Mr Modi began his re-election campaign by focusing on his achievements over the last 10 years but soon switched tactics to mostly targeting the Congress by accusing it of favouring India’s minority Muslims. Islamophobic party adverts and rally speeches by the prime minister led to admonition from the election commission but no further action.

Supporters wave flags with images of Indian National Congress (INC) party leader Rahul Gandhi during an election rally in Amritsar on 25 May
Supporters wave flags with images of Indian National Congress (INC) party leader Rahul Gandhi during an election rally in Amritsar on 25 May (Getty)
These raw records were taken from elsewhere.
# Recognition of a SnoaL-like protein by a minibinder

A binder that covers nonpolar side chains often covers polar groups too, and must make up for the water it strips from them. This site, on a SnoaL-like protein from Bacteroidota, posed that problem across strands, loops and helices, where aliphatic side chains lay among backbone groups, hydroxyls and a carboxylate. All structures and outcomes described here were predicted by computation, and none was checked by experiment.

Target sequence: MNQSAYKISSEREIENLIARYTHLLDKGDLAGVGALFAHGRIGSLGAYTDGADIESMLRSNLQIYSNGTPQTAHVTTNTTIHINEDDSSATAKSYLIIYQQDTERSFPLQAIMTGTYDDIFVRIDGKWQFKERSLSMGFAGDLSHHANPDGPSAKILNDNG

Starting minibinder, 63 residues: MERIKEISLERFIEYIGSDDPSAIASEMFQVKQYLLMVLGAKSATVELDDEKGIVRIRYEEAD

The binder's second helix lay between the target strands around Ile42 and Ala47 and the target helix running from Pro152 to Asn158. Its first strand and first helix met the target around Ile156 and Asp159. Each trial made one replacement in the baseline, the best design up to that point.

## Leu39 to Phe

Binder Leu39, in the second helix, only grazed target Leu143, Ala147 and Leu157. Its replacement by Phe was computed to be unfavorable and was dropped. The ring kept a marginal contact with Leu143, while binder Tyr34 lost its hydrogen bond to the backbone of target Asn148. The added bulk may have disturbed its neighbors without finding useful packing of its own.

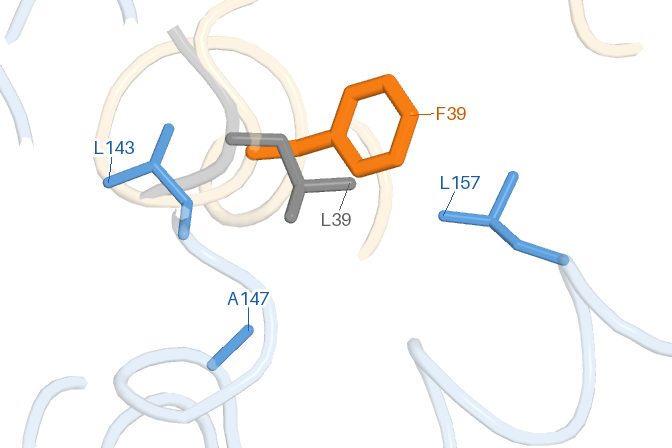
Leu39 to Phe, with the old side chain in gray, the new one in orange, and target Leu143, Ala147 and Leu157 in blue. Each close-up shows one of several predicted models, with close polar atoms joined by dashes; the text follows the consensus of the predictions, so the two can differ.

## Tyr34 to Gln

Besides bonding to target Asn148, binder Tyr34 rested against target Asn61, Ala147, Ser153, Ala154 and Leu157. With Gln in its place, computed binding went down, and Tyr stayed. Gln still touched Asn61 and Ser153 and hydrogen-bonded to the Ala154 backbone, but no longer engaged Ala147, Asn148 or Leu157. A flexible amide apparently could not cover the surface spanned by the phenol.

Pre-poll surveys suggested the BJP would easily keep or extend its majority in the election, and Mr Modi’s top campaigners spoke of winning as many as 400 seats. But the party ran into a spirited campaign by the INDIA alliance, sowing some doubt about how close the race might be.

The opposition has largely campaigned on affirmative action programmes and saving the country’s constitution from what they call Mr Modi’s dictatorial rule, an allegation the BJP denies.

Farmers shout slogans against Modi, during a protest to demand minimum crop prices on the outskirts of Gurdaspur on 24 May
Farmers shout slogans against Modi, during a protest to demand minimum crop prices on the outskirts of Gurdaspur on 24 May (Getty)

India’s election commission will count the ballots, which are all entered into electronic voting machines, on 4 June. Results are expected the same day.

A victory for Mr Modi, 73, will make him only the second prime minister after India’s first, Jawaharlal Nehru, to win three consecutive terms.